Walt Disney Co. launched another deep layoff, informing hundreds of Disney employees in the US and abroad that work is being eliminated in the increasingly challenging economic environment of traditional television.
The entertainment giant, based in Burbank, California, has seen cuts attacking film and television marketing teams, television promotion, casting and development, and corporate finance operations.
The move comes just three months after 200 workers, including ABC News in New York and Disney-owned Entertainment Network. At the time, the department said it had cut staff by 6% amid a shrinking television rating and revenue.
Disney refused to specify how many workers are losing their jobs. The cutback came after the fourth round of a layoff that was less than a year later — Disney’s CEO Bob Iger admitted to Wall Street that Disney had pumped too many shows and movies to compete with Netflix.
As the company prepares to launch Disney+ in late 2019, programming accumulation has accelerated and staff leaned over to handle a more robust pipeline.
However, the company has since recognized the need to focus on creating high-quality originals that meet once-high standards, and has since reduced.

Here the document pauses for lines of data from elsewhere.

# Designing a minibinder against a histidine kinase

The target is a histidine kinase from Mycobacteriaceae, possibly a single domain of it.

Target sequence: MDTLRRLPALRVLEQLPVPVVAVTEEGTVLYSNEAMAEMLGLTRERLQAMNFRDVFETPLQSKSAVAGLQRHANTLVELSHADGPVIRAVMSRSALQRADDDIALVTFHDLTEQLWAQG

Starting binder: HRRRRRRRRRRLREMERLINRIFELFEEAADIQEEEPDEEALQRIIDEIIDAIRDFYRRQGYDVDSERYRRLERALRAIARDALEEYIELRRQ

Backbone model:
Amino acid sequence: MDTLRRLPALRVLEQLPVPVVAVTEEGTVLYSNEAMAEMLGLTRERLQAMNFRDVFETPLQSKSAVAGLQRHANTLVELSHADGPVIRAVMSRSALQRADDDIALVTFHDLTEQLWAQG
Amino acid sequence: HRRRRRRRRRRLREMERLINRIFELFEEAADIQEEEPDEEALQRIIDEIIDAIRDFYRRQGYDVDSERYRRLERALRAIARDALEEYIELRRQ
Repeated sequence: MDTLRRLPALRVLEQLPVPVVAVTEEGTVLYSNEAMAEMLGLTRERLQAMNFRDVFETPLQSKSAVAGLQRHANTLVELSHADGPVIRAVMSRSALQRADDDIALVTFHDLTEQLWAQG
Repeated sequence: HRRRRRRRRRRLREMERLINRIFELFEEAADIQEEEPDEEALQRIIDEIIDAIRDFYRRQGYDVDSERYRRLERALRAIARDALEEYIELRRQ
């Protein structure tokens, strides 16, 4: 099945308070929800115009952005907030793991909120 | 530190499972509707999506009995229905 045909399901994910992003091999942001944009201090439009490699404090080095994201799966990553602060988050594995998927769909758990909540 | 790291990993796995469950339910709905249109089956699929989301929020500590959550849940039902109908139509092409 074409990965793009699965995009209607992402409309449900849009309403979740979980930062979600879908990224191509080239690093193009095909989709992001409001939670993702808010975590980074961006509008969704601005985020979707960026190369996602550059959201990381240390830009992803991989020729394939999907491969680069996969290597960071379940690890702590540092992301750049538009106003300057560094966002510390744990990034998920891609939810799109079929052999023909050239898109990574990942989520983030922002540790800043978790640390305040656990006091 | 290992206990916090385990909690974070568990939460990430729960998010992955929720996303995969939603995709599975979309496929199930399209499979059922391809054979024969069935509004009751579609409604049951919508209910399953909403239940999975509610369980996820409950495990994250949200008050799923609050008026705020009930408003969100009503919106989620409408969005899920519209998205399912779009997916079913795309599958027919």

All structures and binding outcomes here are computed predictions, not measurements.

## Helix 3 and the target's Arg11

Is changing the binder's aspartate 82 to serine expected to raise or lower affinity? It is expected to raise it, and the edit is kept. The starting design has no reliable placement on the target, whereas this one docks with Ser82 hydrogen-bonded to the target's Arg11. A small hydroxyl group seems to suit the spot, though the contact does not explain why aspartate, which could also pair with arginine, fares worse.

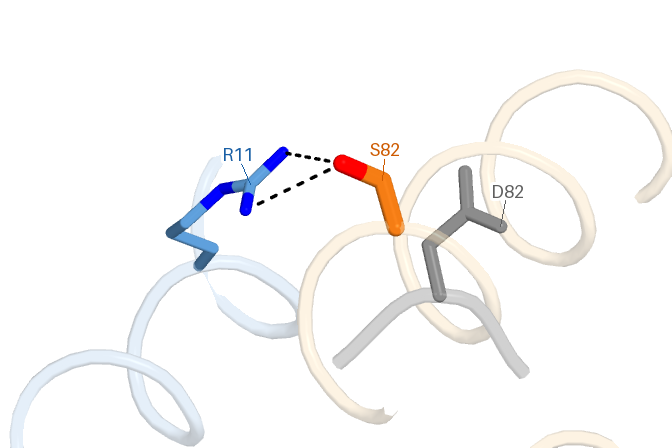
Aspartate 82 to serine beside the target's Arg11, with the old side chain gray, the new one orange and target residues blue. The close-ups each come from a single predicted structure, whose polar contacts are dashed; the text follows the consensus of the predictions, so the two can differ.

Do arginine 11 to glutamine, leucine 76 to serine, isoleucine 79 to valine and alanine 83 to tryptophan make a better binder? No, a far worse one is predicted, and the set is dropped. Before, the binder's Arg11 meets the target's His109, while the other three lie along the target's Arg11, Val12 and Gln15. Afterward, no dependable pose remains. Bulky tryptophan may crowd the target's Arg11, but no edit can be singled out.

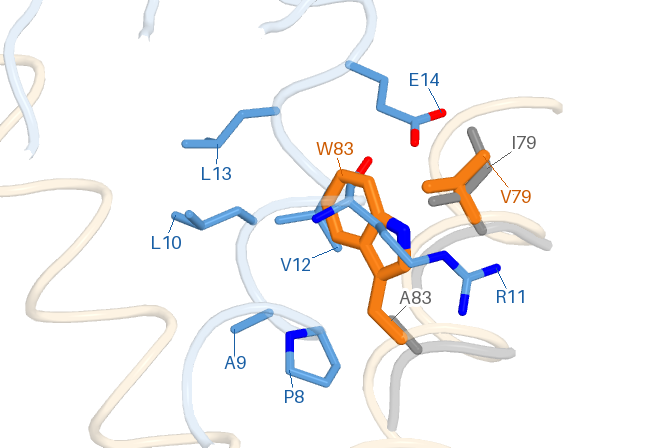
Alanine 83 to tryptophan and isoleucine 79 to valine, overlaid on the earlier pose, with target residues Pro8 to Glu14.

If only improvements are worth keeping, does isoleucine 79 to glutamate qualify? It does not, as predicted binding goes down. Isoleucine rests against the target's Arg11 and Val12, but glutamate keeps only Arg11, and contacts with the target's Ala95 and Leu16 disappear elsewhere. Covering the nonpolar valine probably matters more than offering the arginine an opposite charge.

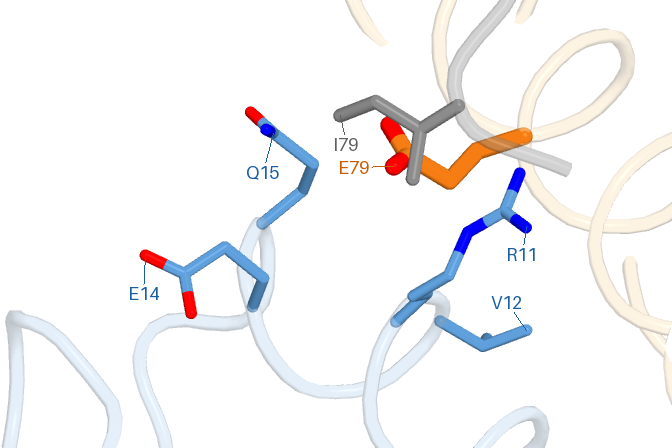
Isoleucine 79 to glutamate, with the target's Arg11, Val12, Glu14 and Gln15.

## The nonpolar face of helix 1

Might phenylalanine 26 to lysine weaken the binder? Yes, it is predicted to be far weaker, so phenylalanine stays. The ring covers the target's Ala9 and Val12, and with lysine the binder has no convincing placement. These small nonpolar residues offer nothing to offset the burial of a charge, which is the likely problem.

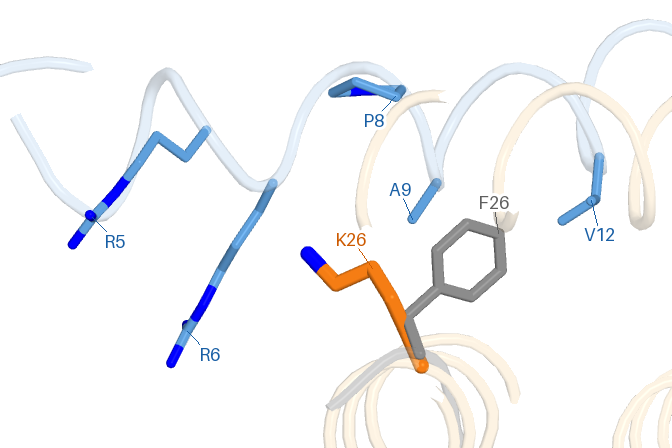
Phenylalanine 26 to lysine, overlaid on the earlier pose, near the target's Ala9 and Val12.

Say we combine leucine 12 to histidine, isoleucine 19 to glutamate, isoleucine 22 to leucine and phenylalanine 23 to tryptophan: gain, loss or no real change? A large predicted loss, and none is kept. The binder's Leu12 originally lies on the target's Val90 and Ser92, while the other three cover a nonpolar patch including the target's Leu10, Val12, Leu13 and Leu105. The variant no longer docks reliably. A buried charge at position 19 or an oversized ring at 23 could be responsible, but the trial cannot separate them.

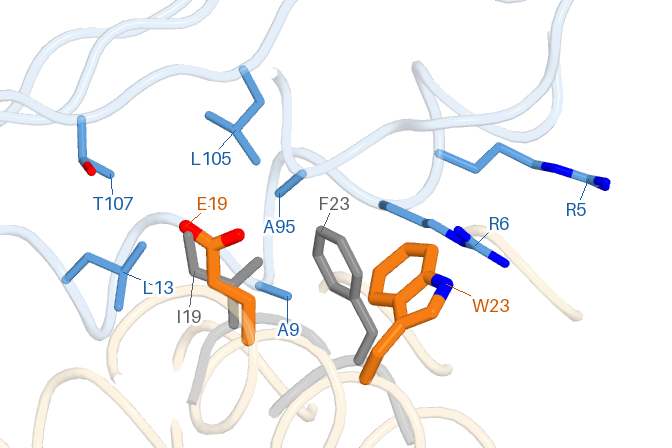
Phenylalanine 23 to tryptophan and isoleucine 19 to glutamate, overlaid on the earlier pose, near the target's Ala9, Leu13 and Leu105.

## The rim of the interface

Disney is facing major budgetary pressure after direct investors’ services Disney+, Hulu and ESPN+ pledged to achieve profitability last year. The company lost billions of dollars over the years on its strategic shift to streaming, but reached its goal of making money from streaming last fall.
Still, streaming subscribers are whimsical and create a challenging new reality for companies that can long-term rely on cable TV subscriptions as one of the most reliable economic pillars. The cord cut was hit hard.
The entertainment giant, one of Southern California’s largest private sector employers, has eliminated more than 7,000 jobs since 2023.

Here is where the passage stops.